Jakarta, Gempita.co – Realisasi anggaran belanja daerah sampai Agustus 2021 jauh lebih rendah dari APBN 2020. Sampai bulan September 2021, masih ada 190 triliun lebih dana pemda yang mangkrak di perbankan.
“Jadi, tidak ada perubahan pola penganggarannya,” kata Direktur Center of Economic and Law Studies (Celios) Bhima Yudhistira saat menjadi narasumber dalam webinar bertajuk “Tata Kelola Ekonomi Daerah Pasca Pandemi COVID-19” yang disiarkan secara langsung dalam kanal YouTube KPPOD Jakarta, dipantau dari Jakarta, Jumat.
Menurutnya pada saat sebelum ataupun ketika pandemi COVID-19 muncul pun tidak ada perbedaan pola penganggaran belanja daerah sehingga masalah daya serap anggaran itu adalah masalah lama yang belum terselesaikan.
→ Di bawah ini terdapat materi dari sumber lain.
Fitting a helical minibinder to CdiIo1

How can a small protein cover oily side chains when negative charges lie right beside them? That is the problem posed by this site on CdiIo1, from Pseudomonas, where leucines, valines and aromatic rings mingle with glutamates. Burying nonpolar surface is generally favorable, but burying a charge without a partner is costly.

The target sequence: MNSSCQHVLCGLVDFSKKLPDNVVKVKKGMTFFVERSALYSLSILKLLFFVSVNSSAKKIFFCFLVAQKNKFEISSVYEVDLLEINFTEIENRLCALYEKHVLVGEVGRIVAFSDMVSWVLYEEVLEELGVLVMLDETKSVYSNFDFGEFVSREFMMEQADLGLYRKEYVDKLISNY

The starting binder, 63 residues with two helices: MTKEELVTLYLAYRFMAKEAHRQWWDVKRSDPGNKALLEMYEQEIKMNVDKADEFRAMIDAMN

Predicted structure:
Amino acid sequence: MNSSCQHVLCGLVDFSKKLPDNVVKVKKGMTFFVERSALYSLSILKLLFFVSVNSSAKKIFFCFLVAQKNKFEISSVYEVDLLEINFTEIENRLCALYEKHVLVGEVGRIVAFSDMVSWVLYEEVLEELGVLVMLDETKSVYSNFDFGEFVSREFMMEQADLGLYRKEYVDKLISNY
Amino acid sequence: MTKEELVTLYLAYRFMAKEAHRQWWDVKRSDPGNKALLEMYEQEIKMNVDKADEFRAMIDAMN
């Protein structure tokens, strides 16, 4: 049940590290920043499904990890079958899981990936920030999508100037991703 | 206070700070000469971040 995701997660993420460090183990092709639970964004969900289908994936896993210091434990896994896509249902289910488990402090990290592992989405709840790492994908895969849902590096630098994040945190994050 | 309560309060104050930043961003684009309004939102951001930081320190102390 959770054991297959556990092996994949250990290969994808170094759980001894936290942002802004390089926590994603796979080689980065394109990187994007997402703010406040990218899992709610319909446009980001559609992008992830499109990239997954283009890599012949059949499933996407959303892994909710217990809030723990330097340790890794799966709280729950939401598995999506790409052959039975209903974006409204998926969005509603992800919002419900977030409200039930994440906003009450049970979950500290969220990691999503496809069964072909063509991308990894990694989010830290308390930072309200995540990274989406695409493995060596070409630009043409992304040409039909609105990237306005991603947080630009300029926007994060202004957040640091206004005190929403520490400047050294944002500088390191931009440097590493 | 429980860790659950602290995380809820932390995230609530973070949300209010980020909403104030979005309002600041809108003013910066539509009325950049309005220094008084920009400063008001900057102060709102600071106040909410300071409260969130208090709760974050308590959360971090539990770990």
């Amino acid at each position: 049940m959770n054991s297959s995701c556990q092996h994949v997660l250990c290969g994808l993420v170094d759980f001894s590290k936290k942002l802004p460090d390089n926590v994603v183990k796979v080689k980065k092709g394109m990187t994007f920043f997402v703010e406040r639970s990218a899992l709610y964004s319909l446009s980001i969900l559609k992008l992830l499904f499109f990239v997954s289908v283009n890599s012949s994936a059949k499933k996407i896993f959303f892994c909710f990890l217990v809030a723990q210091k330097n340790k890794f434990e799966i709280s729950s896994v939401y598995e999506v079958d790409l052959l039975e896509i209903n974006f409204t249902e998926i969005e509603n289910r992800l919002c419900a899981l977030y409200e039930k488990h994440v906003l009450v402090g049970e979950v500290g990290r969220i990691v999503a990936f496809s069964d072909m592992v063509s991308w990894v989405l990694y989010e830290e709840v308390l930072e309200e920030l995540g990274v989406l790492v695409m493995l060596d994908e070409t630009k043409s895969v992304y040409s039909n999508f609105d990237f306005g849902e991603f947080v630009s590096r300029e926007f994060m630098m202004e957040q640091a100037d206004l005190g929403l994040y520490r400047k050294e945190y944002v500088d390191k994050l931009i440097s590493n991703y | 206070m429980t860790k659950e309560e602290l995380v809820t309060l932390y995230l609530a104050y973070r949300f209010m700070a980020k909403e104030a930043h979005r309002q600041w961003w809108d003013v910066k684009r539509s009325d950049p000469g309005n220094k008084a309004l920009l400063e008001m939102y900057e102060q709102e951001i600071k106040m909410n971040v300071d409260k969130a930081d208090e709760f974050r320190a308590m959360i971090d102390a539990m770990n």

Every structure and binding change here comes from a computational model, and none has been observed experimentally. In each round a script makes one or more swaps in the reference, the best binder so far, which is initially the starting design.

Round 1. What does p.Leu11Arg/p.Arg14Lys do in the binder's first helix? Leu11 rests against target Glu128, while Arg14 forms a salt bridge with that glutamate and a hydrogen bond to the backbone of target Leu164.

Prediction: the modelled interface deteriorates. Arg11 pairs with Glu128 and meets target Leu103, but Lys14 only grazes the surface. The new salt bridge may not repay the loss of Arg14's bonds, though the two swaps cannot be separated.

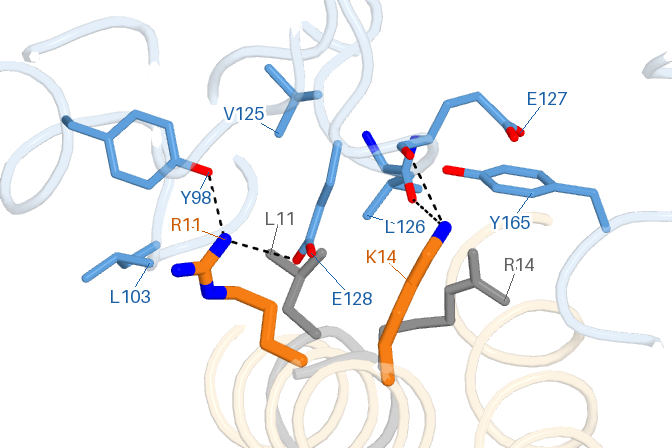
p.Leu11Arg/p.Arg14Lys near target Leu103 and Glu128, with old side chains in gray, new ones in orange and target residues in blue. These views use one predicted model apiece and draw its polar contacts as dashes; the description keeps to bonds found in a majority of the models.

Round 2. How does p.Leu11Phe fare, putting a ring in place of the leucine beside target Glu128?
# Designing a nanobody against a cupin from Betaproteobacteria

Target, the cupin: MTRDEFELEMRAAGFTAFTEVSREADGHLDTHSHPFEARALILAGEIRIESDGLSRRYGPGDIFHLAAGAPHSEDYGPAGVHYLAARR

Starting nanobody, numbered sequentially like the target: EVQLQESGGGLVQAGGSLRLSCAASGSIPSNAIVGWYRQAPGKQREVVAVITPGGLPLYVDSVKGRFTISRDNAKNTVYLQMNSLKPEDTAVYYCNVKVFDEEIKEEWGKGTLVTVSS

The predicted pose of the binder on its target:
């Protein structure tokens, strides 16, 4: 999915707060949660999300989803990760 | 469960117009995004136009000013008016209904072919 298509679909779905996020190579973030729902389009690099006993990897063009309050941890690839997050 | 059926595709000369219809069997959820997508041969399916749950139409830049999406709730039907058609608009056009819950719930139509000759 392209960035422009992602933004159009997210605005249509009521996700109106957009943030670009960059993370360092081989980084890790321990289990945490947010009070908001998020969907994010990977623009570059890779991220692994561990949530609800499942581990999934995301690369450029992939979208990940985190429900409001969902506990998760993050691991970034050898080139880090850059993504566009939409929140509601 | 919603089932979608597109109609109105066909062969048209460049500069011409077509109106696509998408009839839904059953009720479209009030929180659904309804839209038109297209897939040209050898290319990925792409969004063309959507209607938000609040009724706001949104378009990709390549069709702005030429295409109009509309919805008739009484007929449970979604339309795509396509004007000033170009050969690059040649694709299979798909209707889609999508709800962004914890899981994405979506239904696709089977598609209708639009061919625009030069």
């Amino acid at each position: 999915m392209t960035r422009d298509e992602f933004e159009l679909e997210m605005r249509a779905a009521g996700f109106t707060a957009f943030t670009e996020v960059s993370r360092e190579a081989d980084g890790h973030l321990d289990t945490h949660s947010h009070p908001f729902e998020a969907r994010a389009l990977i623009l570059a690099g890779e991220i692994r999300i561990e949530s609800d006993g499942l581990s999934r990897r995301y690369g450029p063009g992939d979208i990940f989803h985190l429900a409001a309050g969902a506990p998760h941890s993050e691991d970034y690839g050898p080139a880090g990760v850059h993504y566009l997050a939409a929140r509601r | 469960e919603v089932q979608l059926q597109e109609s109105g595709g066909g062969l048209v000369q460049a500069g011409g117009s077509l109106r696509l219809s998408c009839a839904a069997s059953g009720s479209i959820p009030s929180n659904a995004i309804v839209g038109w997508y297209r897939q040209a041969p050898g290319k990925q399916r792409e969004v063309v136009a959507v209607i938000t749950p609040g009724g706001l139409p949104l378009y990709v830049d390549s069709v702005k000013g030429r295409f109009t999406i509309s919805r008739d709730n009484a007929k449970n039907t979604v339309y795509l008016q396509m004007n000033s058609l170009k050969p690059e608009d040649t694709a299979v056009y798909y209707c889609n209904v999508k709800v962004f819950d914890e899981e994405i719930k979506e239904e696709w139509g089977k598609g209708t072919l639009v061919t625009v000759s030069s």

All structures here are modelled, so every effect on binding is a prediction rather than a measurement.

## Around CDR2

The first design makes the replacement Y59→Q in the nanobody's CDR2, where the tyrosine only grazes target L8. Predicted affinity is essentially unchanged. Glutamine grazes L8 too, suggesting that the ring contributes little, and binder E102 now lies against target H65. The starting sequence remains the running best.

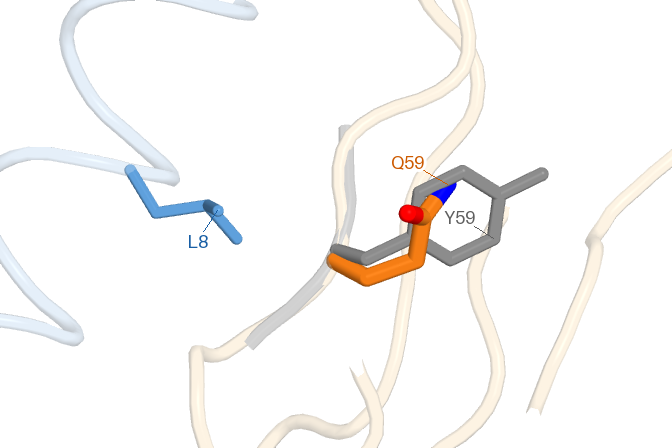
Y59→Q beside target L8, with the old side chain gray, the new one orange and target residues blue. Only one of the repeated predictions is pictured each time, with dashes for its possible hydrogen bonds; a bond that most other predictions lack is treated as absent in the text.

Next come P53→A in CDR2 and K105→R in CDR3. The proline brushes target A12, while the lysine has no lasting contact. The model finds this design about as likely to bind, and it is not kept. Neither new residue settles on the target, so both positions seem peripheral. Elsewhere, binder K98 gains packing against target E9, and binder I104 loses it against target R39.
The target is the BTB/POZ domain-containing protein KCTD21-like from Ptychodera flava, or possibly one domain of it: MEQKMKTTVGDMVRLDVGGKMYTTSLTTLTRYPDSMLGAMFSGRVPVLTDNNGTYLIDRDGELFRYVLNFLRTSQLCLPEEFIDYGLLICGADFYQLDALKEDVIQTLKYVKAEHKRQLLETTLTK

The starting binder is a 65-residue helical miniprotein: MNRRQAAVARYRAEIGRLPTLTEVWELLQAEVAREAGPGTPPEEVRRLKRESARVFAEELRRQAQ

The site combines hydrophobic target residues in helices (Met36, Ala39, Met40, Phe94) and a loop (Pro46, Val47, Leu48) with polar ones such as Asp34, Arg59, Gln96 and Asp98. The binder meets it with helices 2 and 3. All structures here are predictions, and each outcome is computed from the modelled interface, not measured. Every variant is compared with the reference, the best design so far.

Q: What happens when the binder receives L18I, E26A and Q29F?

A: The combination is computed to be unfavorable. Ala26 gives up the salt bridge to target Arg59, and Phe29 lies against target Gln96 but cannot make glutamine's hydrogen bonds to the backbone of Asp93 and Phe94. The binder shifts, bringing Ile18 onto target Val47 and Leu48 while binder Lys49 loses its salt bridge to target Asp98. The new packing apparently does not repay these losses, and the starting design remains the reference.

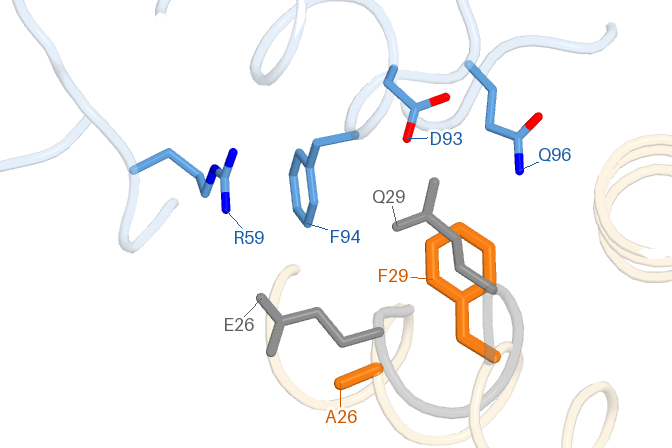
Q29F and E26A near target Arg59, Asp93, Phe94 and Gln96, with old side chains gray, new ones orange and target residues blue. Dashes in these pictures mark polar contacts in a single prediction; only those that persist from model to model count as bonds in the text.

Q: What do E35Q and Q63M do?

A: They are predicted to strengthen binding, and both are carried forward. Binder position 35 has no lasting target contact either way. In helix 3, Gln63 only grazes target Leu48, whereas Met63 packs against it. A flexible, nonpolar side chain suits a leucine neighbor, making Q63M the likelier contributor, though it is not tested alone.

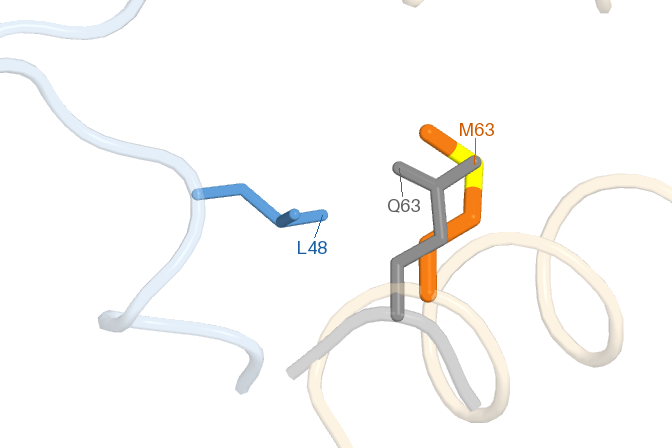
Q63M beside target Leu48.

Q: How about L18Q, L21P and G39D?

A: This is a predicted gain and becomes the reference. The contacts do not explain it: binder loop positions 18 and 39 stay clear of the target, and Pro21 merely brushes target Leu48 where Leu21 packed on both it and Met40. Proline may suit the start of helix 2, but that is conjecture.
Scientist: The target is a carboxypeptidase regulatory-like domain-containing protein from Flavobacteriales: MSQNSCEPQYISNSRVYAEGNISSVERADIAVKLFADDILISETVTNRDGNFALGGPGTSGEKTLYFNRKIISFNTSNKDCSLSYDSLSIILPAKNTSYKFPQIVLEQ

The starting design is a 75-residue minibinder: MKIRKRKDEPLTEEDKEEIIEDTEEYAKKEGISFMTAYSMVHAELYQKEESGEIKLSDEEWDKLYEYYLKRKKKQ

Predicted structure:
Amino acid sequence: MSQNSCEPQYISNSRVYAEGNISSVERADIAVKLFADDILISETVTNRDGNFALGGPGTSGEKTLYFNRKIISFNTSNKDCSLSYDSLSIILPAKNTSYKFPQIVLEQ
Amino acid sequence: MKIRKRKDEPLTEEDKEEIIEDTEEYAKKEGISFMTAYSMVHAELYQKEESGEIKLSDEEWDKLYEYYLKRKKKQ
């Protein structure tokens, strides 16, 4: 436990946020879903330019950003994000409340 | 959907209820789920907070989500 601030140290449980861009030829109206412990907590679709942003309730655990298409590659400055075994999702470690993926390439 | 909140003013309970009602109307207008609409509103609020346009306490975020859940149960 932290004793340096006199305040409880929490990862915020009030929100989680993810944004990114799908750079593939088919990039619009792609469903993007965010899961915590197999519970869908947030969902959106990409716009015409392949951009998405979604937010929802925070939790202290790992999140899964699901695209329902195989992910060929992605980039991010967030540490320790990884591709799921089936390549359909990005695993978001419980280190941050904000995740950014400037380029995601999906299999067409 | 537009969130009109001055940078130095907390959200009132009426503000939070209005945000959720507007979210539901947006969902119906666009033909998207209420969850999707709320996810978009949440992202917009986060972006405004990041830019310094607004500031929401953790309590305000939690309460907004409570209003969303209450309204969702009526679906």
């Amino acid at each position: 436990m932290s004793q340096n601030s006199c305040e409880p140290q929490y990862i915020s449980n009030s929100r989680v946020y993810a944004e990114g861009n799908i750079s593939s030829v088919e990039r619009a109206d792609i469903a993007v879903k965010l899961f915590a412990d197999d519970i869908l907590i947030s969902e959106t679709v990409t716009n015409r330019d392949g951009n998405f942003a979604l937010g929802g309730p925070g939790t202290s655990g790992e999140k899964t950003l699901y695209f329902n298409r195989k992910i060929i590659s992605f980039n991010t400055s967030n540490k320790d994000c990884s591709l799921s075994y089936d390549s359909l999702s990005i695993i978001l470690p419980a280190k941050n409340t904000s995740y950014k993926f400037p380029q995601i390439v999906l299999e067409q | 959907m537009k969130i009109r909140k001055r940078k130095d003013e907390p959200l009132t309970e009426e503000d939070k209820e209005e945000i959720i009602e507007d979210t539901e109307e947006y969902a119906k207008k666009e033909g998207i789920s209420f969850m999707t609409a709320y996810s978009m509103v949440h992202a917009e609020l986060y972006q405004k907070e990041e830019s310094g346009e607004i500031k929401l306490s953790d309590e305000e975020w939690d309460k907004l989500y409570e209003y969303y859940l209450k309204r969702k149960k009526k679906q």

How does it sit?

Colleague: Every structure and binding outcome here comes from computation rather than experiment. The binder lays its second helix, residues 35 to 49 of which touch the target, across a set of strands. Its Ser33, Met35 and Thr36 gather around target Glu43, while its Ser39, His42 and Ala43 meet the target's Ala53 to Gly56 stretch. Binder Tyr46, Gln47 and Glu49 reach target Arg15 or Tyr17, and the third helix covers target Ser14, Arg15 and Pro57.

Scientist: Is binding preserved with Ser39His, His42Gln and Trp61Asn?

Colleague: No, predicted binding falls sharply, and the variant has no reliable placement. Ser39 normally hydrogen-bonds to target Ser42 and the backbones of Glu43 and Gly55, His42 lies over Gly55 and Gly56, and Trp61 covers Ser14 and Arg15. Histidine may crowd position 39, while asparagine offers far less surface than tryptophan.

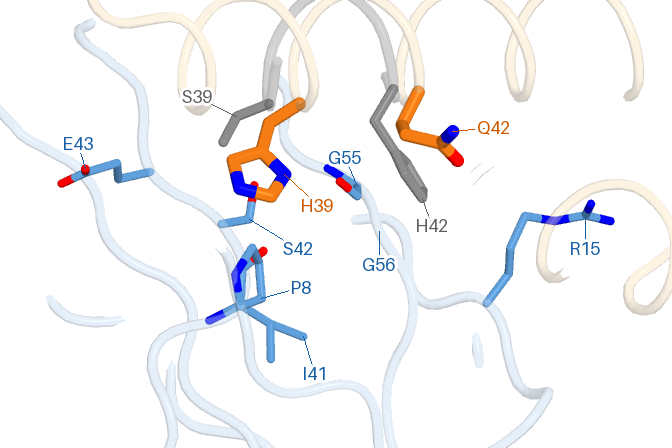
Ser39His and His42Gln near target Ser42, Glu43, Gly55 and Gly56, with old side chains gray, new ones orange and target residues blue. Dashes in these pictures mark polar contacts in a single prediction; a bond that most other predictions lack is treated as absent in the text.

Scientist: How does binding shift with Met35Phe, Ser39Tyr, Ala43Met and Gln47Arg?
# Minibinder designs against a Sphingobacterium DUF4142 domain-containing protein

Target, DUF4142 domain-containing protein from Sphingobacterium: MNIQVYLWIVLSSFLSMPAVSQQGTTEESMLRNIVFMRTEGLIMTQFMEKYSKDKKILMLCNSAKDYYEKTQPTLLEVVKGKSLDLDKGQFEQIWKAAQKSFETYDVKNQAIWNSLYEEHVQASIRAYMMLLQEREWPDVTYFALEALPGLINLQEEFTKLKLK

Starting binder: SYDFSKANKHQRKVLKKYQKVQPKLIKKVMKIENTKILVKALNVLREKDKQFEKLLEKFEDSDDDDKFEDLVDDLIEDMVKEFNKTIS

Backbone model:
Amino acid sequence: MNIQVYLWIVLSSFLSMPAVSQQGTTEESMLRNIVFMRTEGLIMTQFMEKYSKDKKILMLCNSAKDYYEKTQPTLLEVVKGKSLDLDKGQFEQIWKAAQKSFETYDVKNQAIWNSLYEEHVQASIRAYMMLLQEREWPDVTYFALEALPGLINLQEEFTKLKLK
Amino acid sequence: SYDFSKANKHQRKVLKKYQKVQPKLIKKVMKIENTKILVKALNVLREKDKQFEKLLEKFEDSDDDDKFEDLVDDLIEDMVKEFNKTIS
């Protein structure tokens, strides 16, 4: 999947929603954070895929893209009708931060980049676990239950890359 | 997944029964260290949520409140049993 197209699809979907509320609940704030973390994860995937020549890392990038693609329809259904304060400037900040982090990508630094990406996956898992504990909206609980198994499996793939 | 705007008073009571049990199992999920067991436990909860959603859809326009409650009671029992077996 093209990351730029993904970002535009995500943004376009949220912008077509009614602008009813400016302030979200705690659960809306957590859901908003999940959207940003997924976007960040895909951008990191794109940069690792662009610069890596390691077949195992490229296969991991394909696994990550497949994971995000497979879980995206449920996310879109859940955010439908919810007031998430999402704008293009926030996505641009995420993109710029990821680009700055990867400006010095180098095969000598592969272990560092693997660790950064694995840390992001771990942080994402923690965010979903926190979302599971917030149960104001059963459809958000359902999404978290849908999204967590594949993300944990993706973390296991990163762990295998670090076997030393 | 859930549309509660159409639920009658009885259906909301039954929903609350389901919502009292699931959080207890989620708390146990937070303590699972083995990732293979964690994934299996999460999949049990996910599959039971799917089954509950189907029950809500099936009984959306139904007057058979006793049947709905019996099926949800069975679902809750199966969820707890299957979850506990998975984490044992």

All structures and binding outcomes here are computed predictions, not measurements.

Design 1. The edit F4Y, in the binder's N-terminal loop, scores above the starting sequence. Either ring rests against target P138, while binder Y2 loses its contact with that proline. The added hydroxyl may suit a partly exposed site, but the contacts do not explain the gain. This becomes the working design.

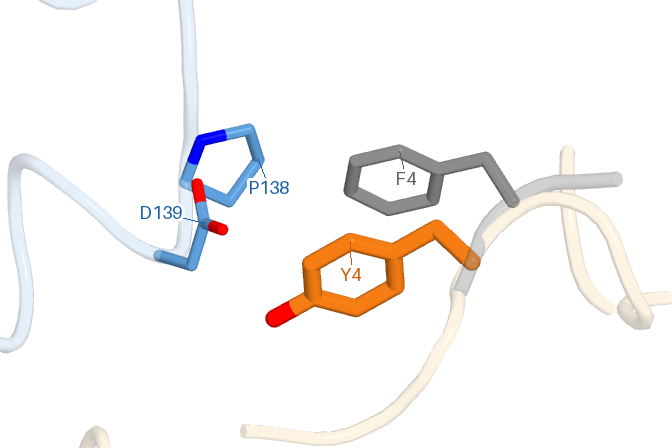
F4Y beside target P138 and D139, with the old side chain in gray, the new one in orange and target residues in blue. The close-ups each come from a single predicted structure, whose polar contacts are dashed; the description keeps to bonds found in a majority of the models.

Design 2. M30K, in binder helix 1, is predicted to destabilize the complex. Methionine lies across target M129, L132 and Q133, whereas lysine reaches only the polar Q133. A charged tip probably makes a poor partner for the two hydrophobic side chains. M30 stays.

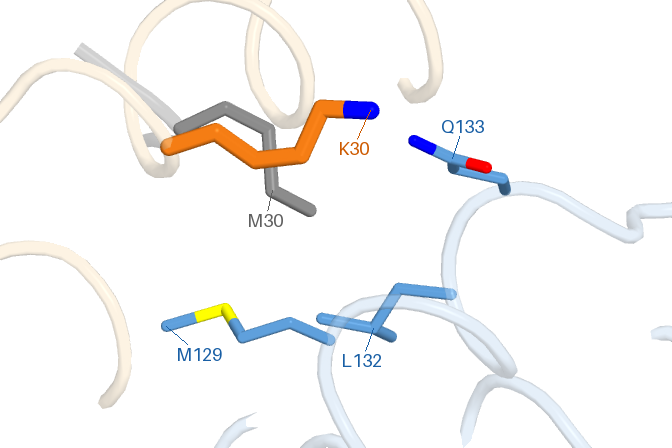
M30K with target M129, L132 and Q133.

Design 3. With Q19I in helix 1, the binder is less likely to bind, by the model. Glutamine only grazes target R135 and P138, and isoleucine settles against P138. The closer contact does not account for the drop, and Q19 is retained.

Dengan demikian, Bhima berpendapat tata kelola ekonomi di Indonesia masih cukup mengecewakan karena baik pemerintah pusat maupun daerah kurang responsif dan waspada terhadap ancaman krisis di bidang perekonomian yang ada.
Dengan kata lain, lanjutnya, pemerintah pusat ataupun daerah belum memiliki sense of crisis yang besar. Dalam konteks pandemi COVID-19, sense of crisis itu merupakan kepekaan dalam menghadapi krisis kesehatan dan ekonomi yang ada.
Bhima menilai masih banyak pemerintah daerah yang menahan realisasi anggaran karena merasa khawatir dikriminalisasi ataupun takut melakukan kekeliruan dalam melalui aturan administrasi.
“Padahal, itu sudah dianulir oleh Kementerian Keuangan bahwa ada pendampingan dari BPK, Kejaksaan, dan Kemenkeu untuk memastikan dari awal pemerintah daerah itu tidak mengalami masalah teknis yang bisa mengarah pada temuan kesalahan audit dari BPK,” tuturnya dikutip dari Sinar Harapan.co.id.
Oleh karena itu dalam webinar yang diselenggarakan oleh Komite Pemantauan Pelaksanaan Otonomi Daerah (KPPOD) dan Populi Center tersebut, Bhima berharap pemerintah daerah dapat segera mengoptimalkan daya serap anggaran belanja daerah. Langka itu sejalan pula untuk memulihkan ekonomi nasional pascapandemi COVID-19.